Apart from poor economics and damage to these PSU companies’ viability, there are other reasons too. One problem is a conflict of interest. Government’s role as a business owner and as facilitator and arbiter for businesses at the same time raise questions of fairness and transparency.
Historically, disinvestment exercise in India has been taken up in a rather ad-hoc fashion. The process of selection of companies for – and pace of- disinvestment seem to have been based more on saleability and government’s short-term fund requirements without much consideration for companies’ needs and performance, and sector dynamics. In reality what is required is to make a long term, say five-year, schedule for phase-wise disinvestment in various companies. Timeline for progressive disinvestment should be based on company parameters like their relative capabilities versus competition, vulnerability to technological or otherwise disruption, financial strength, the extent of sustainable business advantages, manpower strength etc.

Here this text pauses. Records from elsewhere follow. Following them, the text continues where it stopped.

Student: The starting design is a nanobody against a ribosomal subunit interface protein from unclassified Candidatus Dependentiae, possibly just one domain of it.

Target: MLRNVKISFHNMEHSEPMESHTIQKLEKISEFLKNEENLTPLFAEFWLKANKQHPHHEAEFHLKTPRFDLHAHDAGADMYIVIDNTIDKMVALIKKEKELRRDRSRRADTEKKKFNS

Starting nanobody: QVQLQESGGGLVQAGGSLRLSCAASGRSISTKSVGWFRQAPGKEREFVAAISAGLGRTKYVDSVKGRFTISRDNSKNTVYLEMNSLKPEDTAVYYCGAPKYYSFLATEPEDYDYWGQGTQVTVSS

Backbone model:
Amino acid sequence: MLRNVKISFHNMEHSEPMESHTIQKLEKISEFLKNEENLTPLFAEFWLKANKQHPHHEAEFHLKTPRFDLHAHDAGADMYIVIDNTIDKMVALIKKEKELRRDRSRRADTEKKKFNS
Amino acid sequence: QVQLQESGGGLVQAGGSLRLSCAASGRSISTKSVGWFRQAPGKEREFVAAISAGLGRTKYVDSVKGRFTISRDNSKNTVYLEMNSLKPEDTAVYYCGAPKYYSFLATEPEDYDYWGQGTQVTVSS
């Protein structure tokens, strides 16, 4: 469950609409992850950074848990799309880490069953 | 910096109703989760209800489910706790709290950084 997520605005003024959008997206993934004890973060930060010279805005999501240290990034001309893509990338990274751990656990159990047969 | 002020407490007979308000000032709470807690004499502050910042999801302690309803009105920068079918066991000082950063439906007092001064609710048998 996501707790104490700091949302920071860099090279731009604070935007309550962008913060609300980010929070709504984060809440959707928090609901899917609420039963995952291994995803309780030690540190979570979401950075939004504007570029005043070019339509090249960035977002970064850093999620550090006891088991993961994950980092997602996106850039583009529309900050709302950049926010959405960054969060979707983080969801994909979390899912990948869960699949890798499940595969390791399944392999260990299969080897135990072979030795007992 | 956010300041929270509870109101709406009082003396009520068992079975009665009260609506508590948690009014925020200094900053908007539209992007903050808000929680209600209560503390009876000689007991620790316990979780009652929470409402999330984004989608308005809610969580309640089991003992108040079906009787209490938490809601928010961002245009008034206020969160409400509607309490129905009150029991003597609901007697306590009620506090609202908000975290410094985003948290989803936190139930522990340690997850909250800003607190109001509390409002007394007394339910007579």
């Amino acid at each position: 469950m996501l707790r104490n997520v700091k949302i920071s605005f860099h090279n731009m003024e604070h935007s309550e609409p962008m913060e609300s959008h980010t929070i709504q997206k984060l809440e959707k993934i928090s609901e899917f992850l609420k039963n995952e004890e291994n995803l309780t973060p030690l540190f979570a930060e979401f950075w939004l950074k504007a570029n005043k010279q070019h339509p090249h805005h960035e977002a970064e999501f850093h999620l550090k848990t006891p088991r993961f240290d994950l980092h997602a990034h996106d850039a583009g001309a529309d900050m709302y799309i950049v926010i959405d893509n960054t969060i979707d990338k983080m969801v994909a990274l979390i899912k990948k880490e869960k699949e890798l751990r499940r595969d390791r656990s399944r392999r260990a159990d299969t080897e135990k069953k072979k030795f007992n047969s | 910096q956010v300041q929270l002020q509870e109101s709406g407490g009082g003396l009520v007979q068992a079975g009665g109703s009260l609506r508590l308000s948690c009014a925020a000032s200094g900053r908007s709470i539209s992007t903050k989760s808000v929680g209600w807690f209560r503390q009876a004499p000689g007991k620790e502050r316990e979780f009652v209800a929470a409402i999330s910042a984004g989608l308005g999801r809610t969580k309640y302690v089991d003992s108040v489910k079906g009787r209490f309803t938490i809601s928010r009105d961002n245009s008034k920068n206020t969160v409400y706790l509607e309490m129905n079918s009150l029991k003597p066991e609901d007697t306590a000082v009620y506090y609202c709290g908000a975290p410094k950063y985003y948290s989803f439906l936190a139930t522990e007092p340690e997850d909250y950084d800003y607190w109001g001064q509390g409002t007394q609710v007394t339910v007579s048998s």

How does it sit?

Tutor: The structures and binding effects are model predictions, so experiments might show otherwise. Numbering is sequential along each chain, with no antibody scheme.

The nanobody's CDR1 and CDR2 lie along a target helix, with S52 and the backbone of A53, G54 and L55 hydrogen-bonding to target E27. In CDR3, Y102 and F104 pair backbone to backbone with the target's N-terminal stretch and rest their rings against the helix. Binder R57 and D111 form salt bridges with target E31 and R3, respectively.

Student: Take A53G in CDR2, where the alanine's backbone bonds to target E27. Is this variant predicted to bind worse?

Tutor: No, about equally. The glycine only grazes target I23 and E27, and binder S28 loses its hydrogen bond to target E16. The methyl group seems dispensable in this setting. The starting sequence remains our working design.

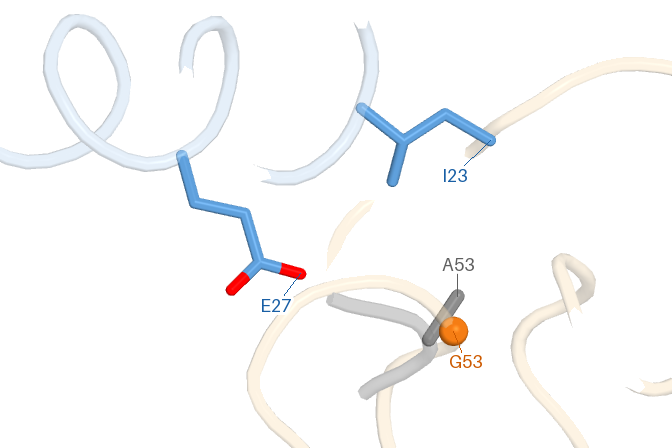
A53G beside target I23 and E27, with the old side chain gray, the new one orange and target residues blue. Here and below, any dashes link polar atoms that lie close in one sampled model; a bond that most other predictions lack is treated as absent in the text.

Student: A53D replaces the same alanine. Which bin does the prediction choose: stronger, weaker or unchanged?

Further, some important “non-negotiables” should be put in place preferably through legislative action. The government may state upfront that it will continue to hold say a minimum of 25- 30 percent stake in these companies, continue to be the largest shareholder and retain enough board representation to ensure that employee interests are not harmed. Then, the government can avoid selling the stakes to one strategic investor and instead opt to sell it only to financial investors. This way the government can get the “buy-in” from employees for this plan.

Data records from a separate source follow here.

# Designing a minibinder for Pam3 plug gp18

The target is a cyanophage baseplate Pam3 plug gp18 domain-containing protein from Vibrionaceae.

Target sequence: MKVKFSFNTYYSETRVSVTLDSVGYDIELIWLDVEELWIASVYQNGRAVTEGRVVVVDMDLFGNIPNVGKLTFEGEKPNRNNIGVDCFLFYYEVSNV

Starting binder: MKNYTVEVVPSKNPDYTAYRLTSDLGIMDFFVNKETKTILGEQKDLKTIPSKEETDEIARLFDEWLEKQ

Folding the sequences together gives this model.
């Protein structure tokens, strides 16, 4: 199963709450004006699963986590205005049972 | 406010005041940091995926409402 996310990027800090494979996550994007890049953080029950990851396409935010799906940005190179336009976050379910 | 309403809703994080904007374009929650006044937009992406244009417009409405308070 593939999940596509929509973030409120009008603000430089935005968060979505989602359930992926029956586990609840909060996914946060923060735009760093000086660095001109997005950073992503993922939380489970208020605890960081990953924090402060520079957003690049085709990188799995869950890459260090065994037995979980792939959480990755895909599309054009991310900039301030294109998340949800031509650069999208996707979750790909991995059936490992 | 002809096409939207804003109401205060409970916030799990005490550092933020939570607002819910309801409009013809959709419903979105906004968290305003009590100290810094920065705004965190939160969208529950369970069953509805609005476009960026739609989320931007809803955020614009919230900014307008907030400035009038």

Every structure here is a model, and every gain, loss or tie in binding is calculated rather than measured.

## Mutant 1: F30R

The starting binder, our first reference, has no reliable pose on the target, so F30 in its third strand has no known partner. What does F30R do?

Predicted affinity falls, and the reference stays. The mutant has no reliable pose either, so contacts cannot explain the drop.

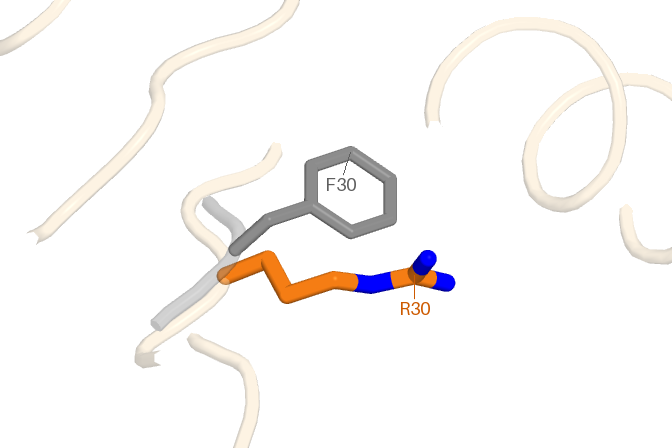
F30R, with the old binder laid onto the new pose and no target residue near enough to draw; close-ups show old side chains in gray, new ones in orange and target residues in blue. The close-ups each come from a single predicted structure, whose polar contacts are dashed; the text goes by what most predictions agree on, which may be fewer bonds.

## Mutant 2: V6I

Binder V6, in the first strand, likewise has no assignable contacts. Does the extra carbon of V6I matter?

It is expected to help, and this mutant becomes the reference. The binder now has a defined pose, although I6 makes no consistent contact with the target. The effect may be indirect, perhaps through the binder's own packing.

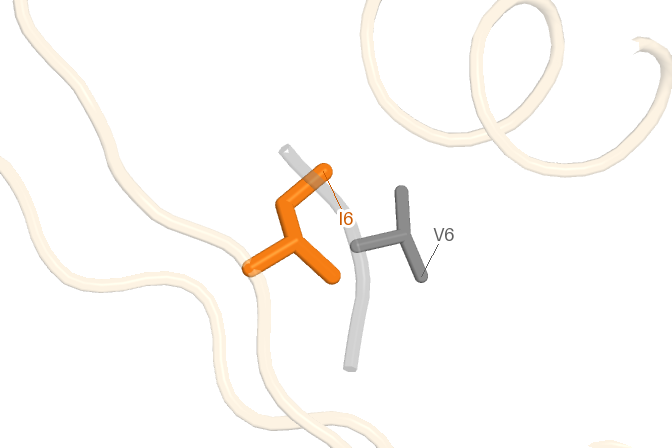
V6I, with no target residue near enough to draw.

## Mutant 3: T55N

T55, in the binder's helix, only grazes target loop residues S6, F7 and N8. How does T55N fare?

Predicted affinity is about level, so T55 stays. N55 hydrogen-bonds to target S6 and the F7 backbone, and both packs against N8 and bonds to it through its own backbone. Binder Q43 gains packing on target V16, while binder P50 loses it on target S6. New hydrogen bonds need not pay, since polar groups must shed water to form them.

Finally, there should be a clear framework for the application of proceeds from disinvestment. So far, though there are quantitative targets for disinvestment proceeds as outlined in central government’s annual budget, the application of proceeds has largely been to plug fiscal deficit. Thus, over the years while assets have been gradually off-loaded from the government’s balance sheet the proceeds have been essentially used up for unproductive or short-term purposes.

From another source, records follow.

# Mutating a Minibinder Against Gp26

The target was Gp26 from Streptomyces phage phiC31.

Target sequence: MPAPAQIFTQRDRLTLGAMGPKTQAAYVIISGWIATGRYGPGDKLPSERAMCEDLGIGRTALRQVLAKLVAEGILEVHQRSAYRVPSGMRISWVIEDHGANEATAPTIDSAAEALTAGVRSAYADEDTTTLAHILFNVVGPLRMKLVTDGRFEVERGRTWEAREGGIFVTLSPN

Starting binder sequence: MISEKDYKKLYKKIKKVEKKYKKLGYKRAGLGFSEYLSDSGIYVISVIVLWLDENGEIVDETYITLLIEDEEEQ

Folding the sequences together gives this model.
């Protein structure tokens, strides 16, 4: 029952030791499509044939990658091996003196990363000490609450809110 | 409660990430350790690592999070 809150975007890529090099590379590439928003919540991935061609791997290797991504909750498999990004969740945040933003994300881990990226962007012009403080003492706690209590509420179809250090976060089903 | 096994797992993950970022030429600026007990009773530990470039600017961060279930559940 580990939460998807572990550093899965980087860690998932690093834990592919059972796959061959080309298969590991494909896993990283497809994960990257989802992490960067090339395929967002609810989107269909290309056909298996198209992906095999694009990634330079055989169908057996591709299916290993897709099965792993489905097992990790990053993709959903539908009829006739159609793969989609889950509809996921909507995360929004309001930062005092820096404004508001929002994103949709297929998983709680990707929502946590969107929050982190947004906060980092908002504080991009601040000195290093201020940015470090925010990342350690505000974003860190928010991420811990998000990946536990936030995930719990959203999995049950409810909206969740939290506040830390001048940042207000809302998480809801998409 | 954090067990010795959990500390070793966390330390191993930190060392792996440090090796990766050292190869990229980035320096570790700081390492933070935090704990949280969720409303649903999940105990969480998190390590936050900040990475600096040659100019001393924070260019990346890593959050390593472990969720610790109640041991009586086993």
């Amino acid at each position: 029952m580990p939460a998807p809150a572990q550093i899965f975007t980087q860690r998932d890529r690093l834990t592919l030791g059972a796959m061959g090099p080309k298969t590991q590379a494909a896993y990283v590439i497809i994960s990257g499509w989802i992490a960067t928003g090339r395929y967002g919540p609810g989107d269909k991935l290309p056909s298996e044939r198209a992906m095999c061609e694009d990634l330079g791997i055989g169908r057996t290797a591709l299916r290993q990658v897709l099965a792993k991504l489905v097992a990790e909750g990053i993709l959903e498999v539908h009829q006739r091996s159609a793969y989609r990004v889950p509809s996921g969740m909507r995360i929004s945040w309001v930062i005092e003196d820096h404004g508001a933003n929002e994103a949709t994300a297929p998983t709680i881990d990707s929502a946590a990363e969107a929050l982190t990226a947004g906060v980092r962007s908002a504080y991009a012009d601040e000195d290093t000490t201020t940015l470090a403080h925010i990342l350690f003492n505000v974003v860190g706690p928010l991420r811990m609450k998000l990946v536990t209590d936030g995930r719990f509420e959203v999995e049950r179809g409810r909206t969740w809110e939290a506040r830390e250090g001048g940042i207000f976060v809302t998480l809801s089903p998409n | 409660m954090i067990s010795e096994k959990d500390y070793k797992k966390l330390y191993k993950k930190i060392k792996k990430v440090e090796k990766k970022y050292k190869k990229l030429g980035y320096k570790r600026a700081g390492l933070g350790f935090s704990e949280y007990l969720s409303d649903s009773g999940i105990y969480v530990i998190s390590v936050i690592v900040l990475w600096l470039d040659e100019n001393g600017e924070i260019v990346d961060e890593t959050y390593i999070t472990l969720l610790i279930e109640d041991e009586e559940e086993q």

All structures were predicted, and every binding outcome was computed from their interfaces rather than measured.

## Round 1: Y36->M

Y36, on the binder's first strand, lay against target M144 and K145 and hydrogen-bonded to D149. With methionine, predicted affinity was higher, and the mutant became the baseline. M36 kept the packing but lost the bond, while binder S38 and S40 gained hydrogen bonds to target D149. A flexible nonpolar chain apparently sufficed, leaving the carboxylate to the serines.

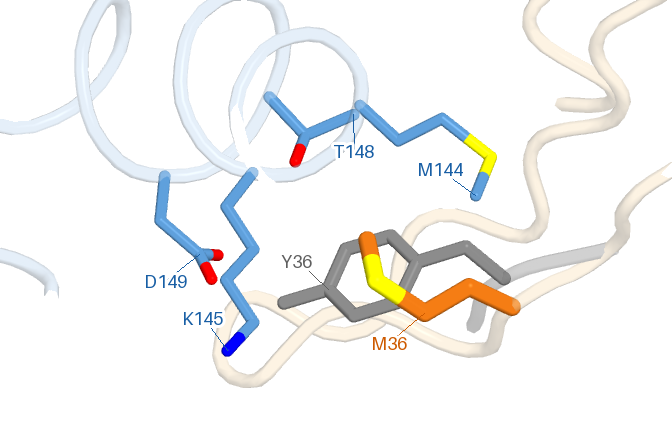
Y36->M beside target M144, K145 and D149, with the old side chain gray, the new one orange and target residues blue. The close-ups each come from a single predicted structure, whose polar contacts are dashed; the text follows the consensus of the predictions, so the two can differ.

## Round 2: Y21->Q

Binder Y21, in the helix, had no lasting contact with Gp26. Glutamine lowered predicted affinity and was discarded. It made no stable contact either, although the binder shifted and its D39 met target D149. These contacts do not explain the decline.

These have ranged from pay hike arrears of government employees to illogical and poorly targeted subsidies. It is extremely important that divestment proceeds should be earmarked to create other assets rather than fritter them away on revenue expenditure. These other assets can be in the shape of urban and rural infrastructure, or human capital by upskilling the youth or investing in education and healthcare.
Importance of this aspect is rooted in the sum that can potentially be raised by divestment- more than Rs 12 lakh crore if government stake is brought down to 25 percent in all PSUs. Either way, the country must proceed urgently, and in a planned manner, to enhance the sustainability of PSUs, to monetise investments in these PSUs, and invest the proceeds of such divestment to create other more productive, valuable and long-lasting assets.
The second part, which will be published tomorrow, makes a case for a government to use divestment funds to push education and health reforms(Vipul Prasad is founder and CEO, Magadh Capital)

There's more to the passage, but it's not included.